Menurut psikolog Toge Aprilianto, M.Psi, dewan penasihat majalah Prevention, keengganan lepas dari ikatan adalah hal yang wajar terjadi. Sebab, dengan melepaskan diri dari ikatan, hidup kita jadi tidak nyaman. Tidak bisa kita kendalikan dengan mudah. Tidak seimbang. Bagi kita, keseimbangan adalah tujuan utama dalam hidup. Seperti halnya tubuh yang sehat atau pun hubungan penuh damai dengan orang di sekitar.

Namun, kontradiktifnya manusia, kita juga selalu mendambakan perubahan dalam hidup. Jelas, kita di hari ini tidak sama dengan diri kita 10 tahun lalu. Ada berbagai hal yang kita capai. Dan, dalam meraihnya, mau tak mau kita harus menantang diri untuk keluar dari wilayah mapan. Karena dari situ lah, kita akan berkembang, bahagia, dan semakin seimbang lagi. Sebenarnya, melepaskan diri dari ikatan bukan lah yang mustahil untuk dilakukan. "Yang perlu dikembangkan adalah kesanggupan untuk belajar, dalam artian kita mau sekaligus mampu untuk melakukannya," kata Toge menjelaskan.

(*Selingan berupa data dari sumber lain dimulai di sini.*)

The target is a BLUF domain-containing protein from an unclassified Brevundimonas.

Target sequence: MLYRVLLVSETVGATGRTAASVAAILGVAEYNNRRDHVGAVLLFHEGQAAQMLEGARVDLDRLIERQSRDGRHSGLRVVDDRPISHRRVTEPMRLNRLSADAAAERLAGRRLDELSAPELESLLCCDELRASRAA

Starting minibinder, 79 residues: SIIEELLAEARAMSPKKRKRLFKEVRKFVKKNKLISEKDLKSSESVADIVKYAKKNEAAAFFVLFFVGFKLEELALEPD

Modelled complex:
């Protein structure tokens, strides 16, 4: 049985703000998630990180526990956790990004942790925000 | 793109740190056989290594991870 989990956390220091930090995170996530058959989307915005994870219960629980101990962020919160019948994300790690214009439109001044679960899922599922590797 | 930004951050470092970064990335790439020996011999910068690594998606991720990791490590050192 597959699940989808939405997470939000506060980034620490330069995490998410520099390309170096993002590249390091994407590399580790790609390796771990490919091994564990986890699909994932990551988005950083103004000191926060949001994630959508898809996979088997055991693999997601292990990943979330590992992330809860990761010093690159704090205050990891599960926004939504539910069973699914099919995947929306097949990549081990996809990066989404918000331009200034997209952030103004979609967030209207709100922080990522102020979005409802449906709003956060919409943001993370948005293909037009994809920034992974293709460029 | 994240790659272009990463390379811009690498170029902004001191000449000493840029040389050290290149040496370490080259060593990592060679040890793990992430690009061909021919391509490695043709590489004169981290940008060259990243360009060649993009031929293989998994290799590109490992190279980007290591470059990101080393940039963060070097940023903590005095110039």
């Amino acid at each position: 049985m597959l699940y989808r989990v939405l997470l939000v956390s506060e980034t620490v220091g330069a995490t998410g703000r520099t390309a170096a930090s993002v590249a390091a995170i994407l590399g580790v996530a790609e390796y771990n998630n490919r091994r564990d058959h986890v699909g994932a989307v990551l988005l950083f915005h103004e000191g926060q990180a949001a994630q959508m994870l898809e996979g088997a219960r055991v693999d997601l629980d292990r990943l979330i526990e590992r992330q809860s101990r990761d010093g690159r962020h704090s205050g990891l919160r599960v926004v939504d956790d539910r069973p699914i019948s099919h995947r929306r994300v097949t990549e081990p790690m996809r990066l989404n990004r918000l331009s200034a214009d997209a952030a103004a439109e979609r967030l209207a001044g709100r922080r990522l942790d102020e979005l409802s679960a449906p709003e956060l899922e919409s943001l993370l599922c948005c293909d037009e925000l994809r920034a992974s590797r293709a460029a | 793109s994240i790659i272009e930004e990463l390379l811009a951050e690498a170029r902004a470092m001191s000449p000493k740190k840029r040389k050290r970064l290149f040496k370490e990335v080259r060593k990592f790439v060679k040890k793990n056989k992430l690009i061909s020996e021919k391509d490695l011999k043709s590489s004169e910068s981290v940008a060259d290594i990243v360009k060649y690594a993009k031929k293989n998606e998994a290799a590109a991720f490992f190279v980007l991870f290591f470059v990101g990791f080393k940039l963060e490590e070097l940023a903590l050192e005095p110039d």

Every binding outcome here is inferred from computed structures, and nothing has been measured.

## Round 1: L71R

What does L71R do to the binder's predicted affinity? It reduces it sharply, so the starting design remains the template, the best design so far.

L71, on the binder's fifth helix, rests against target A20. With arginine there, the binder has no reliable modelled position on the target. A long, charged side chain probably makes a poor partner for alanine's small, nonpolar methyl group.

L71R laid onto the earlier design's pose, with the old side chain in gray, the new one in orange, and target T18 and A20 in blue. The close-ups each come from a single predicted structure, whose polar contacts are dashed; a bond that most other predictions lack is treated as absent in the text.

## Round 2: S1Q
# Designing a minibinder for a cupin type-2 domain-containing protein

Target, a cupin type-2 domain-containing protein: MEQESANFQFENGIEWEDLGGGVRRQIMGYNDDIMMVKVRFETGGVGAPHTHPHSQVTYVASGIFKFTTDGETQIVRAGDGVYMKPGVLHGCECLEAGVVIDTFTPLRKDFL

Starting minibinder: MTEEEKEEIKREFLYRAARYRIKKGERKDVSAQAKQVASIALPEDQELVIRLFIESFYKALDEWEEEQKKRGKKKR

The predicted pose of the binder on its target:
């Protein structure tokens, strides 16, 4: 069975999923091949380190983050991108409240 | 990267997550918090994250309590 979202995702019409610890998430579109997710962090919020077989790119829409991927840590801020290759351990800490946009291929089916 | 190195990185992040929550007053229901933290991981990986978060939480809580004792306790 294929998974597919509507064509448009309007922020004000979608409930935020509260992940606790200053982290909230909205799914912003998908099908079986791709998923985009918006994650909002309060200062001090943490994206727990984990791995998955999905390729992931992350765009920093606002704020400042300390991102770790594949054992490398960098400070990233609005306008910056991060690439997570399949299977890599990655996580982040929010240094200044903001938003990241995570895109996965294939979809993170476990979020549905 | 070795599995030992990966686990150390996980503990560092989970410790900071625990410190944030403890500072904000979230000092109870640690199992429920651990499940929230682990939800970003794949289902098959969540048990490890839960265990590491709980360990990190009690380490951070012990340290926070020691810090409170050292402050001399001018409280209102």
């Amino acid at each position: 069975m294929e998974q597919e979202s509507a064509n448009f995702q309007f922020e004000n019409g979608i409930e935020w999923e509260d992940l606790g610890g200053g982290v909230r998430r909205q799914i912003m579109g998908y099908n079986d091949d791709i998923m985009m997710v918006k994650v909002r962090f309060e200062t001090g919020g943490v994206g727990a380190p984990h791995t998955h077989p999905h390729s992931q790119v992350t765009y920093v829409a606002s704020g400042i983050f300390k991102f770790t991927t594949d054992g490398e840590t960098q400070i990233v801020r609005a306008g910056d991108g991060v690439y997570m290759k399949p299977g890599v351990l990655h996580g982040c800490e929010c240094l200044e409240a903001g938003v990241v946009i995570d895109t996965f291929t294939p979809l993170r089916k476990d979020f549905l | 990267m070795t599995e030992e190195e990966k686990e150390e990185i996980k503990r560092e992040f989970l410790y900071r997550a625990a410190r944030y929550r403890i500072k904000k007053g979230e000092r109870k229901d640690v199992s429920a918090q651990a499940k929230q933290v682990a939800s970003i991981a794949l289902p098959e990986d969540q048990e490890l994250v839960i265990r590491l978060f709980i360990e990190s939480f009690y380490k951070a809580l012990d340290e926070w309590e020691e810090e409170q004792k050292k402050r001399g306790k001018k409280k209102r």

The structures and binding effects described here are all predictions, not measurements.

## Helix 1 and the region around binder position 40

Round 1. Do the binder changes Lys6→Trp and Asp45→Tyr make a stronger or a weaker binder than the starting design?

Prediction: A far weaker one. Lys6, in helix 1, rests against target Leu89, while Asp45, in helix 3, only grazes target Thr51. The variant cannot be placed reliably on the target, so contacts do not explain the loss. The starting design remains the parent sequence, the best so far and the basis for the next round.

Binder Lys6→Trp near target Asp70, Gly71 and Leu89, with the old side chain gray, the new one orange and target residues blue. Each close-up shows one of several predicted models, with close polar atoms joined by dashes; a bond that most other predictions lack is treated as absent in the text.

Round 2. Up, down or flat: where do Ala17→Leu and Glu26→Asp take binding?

Semakin tinggi kesanggupan kita untuk belajar, semakin tinggi keberanian kita untuk melepaskan diri dari ikatan. Namun untuk mencapai hal besar, kita perlu mulai dari yang simpel. Jadi, awali dengan "menaklukkan" berbagai ikatan yang sudah lazim ada di kehidupan sehari-hari. Menurut Toge, dalam melepaskan diri dari ikatan, kita akan selalu dihadapkan pada dua pilihan: take it or leave it. Apa pun yang dipilih, akan sama baiknya. Yang penting, pilihan itu membuat kita mendapat kembali rasa nyaman yang diinginkan," terangnya. "Namun, untuk menentukan pilihan, kita harus mau menghadapi gangguan keseimbangan yang akan terjadi." Nah, sudah siapkah kita melepaskan diri dari ikatan-ikatan tersebut? Lihat beberapa contohnya di sini.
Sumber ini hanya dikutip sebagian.